Conceit confronts the great themes of love and death through the life of Pegge Donne, youngest daughter of the seventeenth century poet and celebrated clergyman, John Donne. In Donne's poetry, such themes are grandiose abstractions: metaphors, for example, likening his young wife's naked body to a map of the New World. For the teenaged Pegge Donne of Conceit, his expressions of passion for her long-dead mother seem a call to live life to its fullest.
Longing for her own passion, Pegge nurses a crush on the oblivious Izaak Walton, an enthusiastic angler. "Walton was snapping open the bait-boxes and the warblers were quarrelling over the ripe fruit in the tree above her. When she reached the narrow outcropping, her hands were as purple as the fallen mulberries…. All morning the rock had been gathering heat, and now she melted into it, a new and not-unpleasant feeling, her breasts tender against the hardness. The rock was talking to her body, and her body to the rock, but what they were saying could never be written down, not in the King's English as taught to gentlewomen. Steam was rising from her petticoat, causing an uncommon moistness all about her."

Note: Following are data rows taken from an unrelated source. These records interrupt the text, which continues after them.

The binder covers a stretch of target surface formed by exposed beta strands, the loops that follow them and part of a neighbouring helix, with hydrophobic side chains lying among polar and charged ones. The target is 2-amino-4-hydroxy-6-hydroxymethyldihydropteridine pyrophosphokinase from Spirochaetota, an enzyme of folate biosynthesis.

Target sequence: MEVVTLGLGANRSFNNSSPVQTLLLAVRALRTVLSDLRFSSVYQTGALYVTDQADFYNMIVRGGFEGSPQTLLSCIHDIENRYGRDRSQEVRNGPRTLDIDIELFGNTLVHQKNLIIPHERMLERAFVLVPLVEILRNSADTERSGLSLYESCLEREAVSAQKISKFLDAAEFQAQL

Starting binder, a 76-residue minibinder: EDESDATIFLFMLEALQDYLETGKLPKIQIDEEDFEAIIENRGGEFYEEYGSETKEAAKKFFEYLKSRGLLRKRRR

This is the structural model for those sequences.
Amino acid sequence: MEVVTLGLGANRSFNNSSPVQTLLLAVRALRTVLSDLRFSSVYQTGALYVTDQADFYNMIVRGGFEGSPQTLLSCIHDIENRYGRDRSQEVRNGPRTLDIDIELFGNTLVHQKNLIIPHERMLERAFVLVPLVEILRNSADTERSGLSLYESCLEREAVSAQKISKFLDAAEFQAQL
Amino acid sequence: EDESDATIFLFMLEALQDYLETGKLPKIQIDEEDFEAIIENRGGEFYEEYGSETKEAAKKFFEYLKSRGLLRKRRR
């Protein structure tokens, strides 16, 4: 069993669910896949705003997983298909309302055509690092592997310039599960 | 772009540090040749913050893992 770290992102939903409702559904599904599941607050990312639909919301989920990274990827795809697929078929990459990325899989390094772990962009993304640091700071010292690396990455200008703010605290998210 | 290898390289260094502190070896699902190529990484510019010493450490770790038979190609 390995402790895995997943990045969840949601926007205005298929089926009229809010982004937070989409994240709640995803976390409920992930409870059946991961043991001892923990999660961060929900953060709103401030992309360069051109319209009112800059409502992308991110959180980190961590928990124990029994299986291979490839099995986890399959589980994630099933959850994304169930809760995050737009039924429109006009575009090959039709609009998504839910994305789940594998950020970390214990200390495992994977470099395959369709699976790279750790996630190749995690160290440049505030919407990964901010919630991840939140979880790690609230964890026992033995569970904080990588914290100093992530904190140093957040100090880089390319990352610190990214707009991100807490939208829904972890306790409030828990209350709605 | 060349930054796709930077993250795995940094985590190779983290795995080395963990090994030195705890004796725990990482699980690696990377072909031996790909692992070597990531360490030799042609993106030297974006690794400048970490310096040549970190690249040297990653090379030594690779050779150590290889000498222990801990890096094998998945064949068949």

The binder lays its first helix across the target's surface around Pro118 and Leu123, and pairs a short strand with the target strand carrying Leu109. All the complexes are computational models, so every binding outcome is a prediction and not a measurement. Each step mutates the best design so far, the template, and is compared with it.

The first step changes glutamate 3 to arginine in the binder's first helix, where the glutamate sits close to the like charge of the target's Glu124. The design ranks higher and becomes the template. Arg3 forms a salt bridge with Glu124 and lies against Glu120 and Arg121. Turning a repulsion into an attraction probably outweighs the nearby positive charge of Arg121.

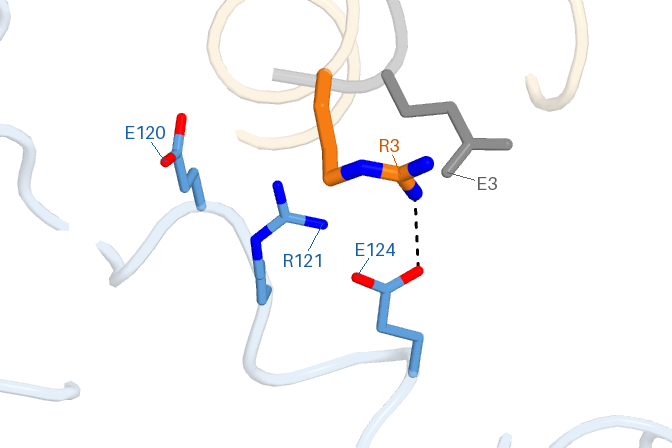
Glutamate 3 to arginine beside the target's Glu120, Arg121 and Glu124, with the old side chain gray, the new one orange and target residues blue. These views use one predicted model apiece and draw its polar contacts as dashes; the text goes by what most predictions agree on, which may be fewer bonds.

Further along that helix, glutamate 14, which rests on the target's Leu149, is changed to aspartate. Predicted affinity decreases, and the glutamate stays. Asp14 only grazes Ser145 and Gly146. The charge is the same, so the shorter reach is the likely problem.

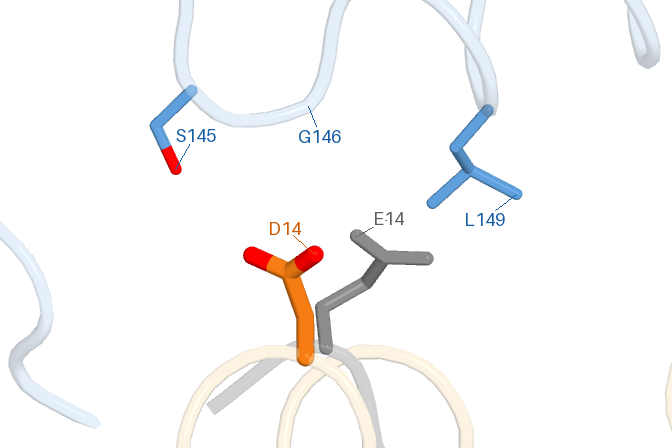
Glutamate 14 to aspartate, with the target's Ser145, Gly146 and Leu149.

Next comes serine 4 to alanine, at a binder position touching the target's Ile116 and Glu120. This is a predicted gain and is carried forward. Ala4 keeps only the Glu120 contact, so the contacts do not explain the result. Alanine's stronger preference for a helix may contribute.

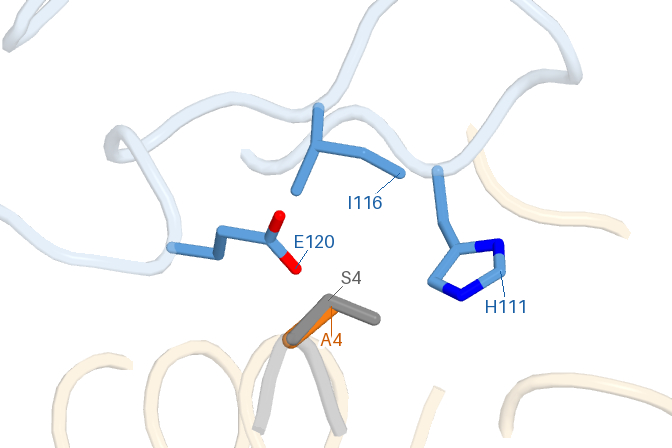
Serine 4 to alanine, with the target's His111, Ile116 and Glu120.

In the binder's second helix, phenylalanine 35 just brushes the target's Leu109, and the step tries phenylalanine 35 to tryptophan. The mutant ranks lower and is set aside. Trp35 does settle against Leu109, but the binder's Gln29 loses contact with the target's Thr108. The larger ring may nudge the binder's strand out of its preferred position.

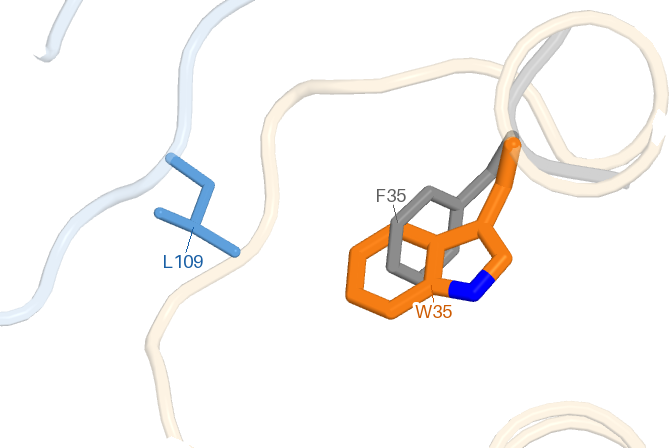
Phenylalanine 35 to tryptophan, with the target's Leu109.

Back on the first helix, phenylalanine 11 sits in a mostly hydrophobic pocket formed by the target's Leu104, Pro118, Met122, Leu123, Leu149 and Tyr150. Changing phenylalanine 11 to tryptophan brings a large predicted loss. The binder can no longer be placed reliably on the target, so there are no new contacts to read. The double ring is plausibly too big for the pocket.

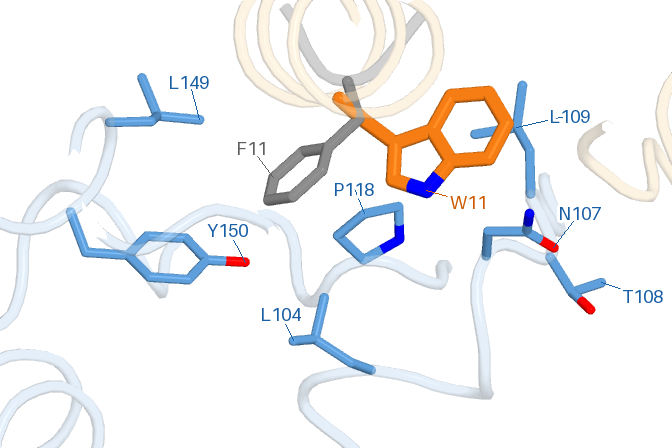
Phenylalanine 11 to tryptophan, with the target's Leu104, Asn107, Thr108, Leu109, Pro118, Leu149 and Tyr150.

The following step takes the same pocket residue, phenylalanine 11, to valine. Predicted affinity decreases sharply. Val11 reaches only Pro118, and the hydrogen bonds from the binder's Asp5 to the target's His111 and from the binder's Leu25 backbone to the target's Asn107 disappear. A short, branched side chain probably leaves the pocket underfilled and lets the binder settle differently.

Novik's characters are almost tangibly present, their physical weight and emotional yearning giving special force to her theme. As Pegge explores the sensations, outer and inner, of approaching womanhood, her father is dying. With Walton's assistance, John Donne sorts through his writings and sets down reflections he refuses to share with Pegge. She tends his decaying flesh and casts for truth from his river of memories. When she finds it, though, it comes from her own experience. (2007, 398 pages)
Must read this now! Found out recently through my genealogical research that I descend directly from John Donne’s sister!